End of Day 14...Now off Loperamide and starting Stage 2...the kratom taper
I got through my first loperamide free day. I remain in the abyss of feeling generally unwell but not dying. I really wish I could name this better but I struggle to find the correct words to describe it. I feel like day 3 of a bad cold with a little flu like symptoms on top combined with body aches, weakness, fatigue, and NO energy. This is NOTHING like cold turkey...nothing. That was fucking hell. I remember literally praying for death...this is not even in the same solar system.
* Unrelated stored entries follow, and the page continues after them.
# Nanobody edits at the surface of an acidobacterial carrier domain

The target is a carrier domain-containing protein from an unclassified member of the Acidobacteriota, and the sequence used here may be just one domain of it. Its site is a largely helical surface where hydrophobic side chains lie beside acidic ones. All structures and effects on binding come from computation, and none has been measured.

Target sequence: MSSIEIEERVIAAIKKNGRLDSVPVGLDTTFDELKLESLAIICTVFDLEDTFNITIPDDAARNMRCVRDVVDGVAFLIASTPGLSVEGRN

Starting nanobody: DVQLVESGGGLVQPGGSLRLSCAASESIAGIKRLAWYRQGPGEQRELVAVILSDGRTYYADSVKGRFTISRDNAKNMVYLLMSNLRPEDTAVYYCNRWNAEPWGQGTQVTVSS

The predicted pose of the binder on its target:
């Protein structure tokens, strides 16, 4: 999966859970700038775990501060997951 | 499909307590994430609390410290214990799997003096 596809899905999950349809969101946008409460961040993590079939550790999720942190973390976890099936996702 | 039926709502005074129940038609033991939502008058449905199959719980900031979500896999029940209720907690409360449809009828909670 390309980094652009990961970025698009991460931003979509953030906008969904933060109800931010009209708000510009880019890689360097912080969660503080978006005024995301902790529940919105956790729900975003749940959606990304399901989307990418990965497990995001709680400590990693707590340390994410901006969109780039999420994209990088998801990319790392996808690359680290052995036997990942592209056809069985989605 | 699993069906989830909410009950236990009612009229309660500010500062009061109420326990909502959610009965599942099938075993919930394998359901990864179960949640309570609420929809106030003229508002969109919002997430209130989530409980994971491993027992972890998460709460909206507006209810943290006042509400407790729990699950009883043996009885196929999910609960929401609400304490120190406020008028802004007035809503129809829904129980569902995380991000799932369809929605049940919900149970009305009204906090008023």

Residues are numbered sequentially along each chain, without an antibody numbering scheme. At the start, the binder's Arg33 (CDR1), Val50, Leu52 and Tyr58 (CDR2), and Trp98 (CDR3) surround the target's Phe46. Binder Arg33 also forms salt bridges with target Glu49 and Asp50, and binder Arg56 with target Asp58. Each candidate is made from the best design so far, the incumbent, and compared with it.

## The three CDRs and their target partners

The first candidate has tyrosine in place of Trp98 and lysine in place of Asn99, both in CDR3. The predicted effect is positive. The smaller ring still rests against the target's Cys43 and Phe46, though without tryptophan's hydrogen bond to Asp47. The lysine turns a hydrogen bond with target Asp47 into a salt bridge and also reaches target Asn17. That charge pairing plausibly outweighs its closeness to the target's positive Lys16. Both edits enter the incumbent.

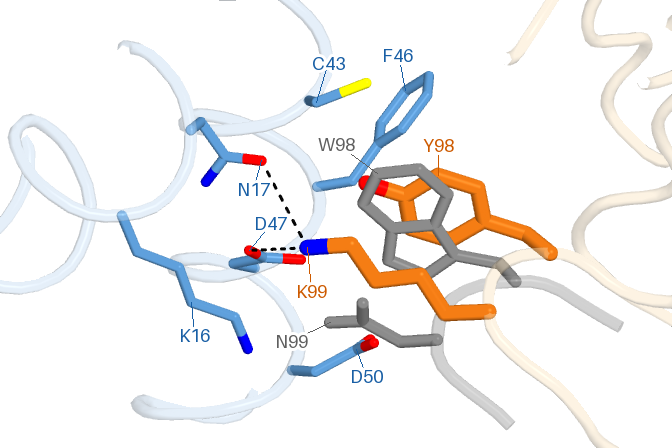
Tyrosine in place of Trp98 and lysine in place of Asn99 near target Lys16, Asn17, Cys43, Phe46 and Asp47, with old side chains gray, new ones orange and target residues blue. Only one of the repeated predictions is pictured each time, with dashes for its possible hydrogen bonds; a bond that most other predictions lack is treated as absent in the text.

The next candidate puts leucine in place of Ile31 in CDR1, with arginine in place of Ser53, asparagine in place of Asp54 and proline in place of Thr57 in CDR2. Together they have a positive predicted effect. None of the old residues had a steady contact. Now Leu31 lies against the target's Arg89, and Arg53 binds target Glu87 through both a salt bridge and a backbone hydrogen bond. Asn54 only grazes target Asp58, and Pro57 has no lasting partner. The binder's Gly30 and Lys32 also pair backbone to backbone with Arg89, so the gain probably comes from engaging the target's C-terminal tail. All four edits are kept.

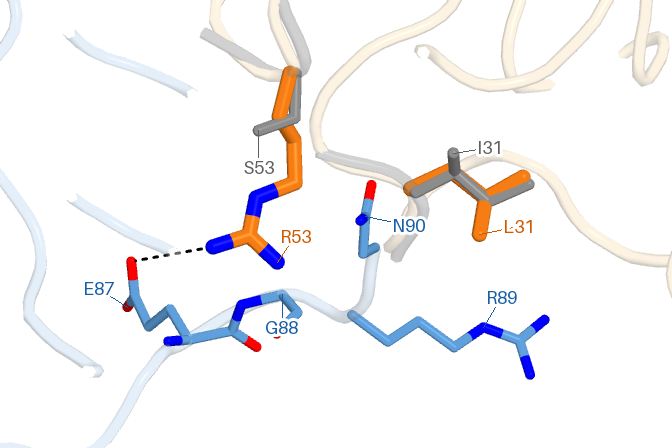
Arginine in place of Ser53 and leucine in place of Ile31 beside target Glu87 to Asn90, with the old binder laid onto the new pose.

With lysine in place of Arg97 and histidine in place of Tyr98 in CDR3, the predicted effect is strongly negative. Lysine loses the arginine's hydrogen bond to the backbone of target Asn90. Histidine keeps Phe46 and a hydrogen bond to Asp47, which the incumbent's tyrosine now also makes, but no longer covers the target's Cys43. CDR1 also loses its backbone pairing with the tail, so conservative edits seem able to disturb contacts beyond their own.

What does suck about this is the length of the shittiness. I have now felt generally ill for about 6 weeks and I figure I will probably be feeling a bit crappy for awhile past weaning off the kratom. I remind my whiny ass self that I could have something truly horrible like cancer.
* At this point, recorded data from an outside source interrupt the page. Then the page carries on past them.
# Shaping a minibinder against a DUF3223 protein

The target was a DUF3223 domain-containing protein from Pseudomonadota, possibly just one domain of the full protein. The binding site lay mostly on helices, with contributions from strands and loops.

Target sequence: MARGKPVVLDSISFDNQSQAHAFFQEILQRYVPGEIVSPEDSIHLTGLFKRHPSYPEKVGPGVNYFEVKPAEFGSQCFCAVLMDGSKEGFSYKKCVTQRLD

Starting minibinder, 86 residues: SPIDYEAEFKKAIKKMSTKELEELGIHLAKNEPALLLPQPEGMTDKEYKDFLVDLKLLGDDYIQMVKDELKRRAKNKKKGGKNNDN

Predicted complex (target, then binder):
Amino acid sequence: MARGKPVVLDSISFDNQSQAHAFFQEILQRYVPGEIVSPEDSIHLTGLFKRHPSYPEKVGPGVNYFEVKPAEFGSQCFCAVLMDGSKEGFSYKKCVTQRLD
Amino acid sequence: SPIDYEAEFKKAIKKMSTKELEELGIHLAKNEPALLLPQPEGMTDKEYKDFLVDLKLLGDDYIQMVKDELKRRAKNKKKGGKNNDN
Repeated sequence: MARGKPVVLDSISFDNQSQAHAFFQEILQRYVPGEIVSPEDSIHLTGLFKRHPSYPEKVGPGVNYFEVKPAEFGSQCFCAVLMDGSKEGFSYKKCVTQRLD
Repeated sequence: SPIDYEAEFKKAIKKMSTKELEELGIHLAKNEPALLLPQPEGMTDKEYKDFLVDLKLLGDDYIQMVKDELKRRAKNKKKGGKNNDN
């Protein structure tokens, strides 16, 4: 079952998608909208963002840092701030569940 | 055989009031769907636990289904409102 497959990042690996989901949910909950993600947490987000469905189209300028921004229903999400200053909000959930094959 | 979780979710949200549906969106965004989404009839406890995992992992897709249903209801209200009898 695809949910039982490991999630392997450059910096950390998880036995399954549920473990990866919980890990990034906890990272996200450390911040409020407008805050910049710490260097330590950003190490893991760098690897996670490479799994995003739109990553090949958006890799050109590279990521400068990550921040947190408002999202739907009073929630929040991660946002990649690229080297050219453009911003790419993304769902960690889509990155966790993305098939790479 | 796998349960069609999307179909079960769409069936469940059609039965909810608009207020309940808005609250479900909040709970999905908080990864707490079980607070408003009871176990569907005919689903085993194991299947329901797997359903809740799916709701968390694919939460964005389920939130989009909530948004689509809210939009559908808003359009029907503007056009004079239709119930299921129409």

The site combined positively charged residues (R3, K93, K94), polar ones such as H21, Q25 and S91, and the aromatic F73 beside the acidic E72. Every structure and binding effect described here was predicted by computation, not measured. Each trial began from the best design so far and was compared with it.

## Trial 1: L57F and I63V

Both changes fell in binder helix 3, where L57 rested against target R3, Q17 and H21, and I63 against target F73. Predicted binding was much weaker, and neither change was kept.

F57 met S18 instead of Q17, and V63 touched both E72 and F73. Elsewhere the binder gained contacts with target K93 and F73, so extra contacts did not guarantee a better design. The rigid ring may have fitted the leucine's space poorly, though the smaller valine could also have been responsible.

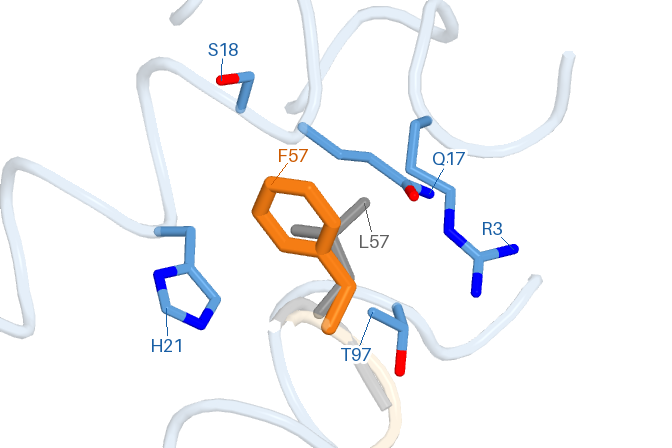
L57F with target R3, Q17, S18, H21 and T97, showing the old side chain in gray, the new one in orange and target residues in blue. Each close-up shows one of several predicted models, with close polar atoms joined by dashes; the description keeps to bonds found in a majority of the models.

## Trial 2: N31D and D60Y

I have been debating sharing a story but I think I have decided to do so. I work in health care. I have said that before. Part of my job includes caring for really sick people in a hospital setting. During rounds recently, I cared for a 30 year old woman. She was well educated, the mother of 2 young kids, and an opiate addict. She mostly used heroin but according to her husband she had recently decided to get clean...again...and was put on methadone. She had been taking methadone a few weeks and apparently came across some roxi's with a friend. They decided to shoot the pills. My best guess is the methadone had raised her tolerance and so she didn't feel the first dose. She tried a second round. This is when she overdosed and ended up a full respiratory arrest and then cardiac arrest. I "met" her on a ventilator. She developed endocarditis from shooting the pills and basically she died about a week after from overwhelming sepsis (blood infection). DO NOT SHOOT PILLS. The fragments get caught in your heart valves and cause infection.
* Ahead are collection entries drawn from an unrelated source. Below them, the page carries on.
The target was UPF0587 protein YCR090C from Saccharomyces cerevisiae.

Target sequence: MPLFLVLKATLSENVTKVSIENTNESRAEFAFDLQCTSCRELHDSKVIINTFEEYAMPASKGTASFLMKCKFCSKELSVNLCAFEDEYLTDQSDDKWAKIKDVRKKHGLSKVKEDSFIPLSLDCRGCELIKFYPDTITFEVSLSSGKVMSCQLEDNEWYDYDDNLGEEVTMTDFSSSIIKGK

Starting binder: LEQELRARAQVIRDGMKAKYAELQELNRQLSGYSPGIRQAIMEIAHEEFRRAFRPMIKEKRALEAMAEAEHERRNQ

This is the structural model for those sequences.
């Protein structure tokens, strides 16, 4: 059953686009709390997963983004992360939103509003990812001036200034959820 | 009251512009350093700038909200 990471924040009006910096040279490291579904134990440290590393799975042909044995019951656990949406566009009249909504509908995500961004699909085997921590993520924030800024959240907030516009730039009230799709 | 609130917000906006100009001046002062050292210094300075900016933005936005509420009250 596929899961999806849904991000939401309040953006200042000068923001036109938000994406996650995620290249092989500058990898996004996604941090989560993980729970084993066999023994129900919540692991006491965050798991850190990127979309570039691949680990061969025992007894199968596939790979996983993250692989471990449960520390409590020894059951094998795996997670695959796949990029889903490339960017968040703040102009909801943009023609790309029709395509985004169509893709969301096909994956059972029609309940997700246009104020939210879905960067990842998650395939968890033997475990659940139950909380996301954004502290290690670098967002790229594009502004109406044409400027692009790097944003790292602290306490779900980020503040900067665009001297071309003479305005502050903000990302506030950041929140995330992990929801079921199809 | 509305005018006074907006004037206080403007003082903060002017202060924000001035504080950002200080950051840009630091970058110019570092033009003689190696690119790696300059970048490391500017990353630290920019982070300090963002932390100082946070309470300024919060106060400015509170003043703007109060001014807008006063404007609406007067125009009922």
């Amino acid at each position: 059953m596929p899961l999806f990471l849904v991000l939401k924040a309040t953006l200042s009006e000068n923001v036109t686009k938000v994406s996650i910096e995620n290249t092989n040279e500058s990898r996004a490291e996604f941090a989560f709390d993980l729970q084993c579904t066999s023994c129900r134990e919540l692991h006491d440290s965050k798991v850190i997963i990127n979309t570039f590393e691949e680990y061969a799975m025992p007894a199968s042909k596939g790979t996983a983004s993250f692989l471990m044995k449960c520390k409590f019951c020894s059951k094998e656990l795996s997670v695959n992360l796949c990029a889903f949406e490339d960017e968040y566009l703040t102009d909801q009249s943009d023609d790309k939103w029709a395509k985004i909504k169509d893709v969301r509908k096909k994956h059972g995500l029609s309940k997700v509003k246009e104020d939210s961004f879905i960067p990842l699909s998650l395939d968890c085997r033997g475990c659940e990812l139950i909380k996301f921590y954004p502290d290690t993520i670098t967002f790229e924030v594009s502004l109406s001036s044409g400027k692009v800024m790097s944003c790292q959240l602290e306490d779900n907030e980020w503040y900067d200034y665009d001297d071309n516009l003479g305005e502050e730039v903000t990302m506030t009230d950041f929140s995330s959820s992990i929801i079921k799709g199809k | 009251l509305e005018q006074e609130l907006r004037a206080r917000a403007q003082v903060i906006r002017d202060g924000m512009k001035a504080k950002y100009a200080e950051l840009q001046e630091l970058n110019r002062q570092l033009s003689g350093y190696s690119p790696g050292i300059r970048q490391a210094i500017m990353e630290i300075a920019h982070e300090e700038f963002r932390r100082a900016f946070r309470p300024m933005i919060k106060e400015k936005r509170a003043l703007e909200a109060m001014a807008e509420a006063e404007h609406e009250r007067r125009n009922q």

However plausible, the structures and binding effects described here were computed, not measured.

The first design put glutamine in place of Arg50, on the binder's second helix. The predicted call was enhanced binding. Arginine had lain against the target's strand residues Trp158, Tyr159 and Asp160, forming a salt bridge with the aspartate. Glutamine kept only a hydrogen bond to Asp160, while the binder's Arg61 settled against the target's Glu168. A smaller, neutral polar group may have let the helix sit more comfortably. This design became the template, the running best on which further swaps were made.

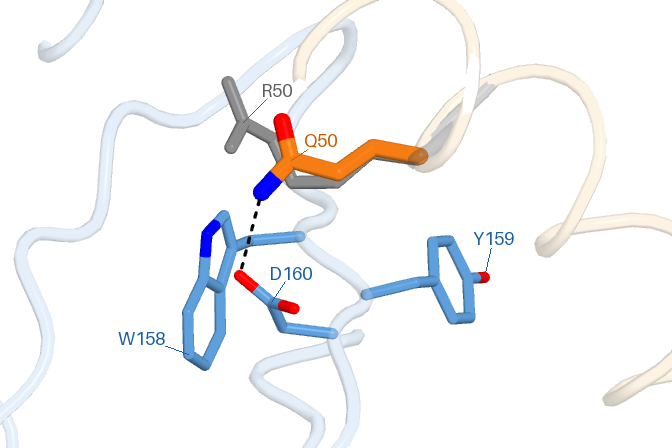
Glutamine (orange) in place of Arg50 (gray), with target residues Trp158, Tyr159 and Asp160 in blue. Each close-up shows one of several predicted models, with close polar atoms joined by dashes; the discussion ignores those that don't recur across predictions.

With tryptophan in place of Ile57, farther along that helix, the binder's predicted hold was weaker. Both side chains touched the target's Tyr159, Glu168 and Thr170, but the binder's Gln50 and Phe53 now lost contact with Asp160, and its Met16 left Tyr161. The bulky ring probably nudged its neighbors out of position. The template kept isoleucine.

I stood in her room and thought "This could be me." I don't use heroin and I don't inject but not sure that matters so very much....nobody is immune from this shit and it WILL take your life from you literally and/or figuratively. It's the nature of the beast...to steal you body and soul. I have her face etched in my brain. I think of her and her family every time I crave and every time I begin to whine about detox. I was honored to know her even though we never spoke because her nightmare became my wake up call. I decided her death would MEAN something. It would be the path to another addict getting clean. My path.
I took a total of 5 tsps. of kratom today.
Jungledog added 2 Minutes and 9 Seconds later...
I skipped the dinner. I gave myself a pass. I am off this upcoming weekend but I have writing to do. Busy is OK. Keeps me sane. How are you doing?